### WHAT THIS TASK INVOLVES
Take the records below and retype them line by line, from the first line through the one containing "Here is the"; stop there.

===

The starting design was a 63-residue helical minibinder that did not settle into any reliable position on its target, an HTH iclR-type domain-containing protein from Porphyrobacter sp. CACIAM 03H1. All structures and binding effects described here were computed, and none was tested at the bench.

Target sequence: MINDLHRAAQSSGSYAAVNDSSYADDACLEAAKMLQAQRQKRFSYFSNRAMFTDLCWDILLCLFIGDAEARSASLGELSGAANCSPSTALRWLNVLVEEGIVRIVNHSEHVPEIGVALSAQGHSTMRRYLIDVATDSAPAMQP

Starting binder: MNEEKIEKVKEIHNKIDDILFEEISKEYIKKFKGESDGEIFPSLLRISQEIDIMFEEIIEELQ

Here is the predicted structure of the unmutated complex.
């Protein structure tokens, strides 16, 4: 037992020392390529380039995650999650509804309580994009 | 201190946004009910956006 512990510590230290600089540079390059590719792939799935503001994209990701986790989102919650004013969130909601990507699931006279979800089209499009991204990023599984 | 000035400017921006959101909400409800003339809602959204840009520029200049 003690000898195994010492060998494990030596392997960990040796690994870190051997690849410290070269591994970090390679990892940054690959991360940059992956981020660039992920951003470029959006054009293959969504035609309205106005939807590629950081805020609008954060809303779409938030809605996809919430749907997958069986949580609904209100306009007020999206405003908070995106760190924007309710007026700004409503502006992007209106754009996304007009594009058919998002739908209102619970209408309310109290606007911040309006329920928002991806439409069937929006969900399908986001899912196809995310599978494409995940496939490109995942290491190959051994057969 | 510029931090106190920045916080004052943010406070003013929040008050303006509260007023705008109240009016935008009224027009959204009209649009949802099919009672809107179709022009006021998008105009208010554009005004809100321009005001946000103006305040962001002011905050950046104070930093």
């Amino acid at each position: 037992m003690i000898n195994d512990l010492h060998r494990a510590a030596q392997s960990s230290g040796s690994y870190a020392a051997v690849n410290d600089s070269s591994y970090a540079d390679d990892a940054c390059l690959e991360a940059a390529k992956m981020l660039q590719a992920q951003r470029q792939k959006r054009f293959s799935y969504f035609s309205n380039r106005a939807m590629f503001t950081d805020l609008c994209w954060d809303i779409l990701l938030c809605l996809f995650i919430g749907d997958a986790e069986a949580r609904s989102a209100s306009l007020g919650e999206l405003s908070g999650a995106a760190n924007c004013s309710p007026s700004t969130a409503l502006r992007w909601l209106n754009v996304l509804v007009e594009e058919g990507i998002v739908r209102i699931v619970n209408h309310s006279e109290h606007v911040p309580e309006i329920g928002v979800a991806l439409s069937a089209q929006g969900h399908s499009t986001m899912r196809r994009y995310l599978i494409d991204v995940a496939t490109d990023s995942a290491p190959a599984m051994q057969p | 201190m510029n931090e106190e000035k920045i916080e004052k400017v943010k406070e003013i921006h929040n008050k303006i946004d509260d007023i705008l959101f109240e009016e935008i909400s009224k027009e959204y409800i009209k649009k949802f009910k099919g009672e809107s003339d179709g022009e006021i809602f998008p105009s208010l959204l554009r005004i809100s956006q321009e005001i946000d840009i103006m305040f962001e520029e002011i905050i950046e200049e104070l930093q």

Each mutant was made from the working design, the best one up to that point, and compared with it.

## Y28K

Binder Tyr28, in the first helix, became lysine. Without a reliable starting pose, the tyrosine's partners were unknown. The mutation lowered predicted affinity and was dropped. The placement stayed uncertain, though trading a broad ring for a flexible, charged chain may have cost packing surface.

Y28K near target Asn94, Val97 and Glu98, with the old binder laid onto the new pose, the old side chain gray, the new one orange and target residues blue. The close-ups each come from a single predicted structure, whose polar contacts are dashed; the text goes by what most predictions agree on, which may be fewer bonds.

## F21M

===

### ANSWER TO THE PROBLEM
The starting design was a 63-residue helical minibinder that did not settle into any reliable position on its target, an HTH iclR-type domain-containing protein from Porphyrobacter sp. CACIAM 03H1. All structures and binding effects described here were computed, and none was tested at the bench.

Target sequence: MINDLHRAAQSSGSYAAVNDSSYADDACLEAAKMLQAQRQKRFSYFSNRAMFTDLCWDILLCLFIGDAEARSASLGELSGAANCSPSTALRWLNVLVEEGIVRIVNHSEHVPEIGVALSAQGHSTMRRYLIDVATDSAPAMQP

Starting binder: MNEEKIEKVKEIHNKIDDILFEEISKEYIKKFKGESDGEIFPSLLRISQEIDIMFEEIIEELQ

Here is the predicted structure of the unmutated complex.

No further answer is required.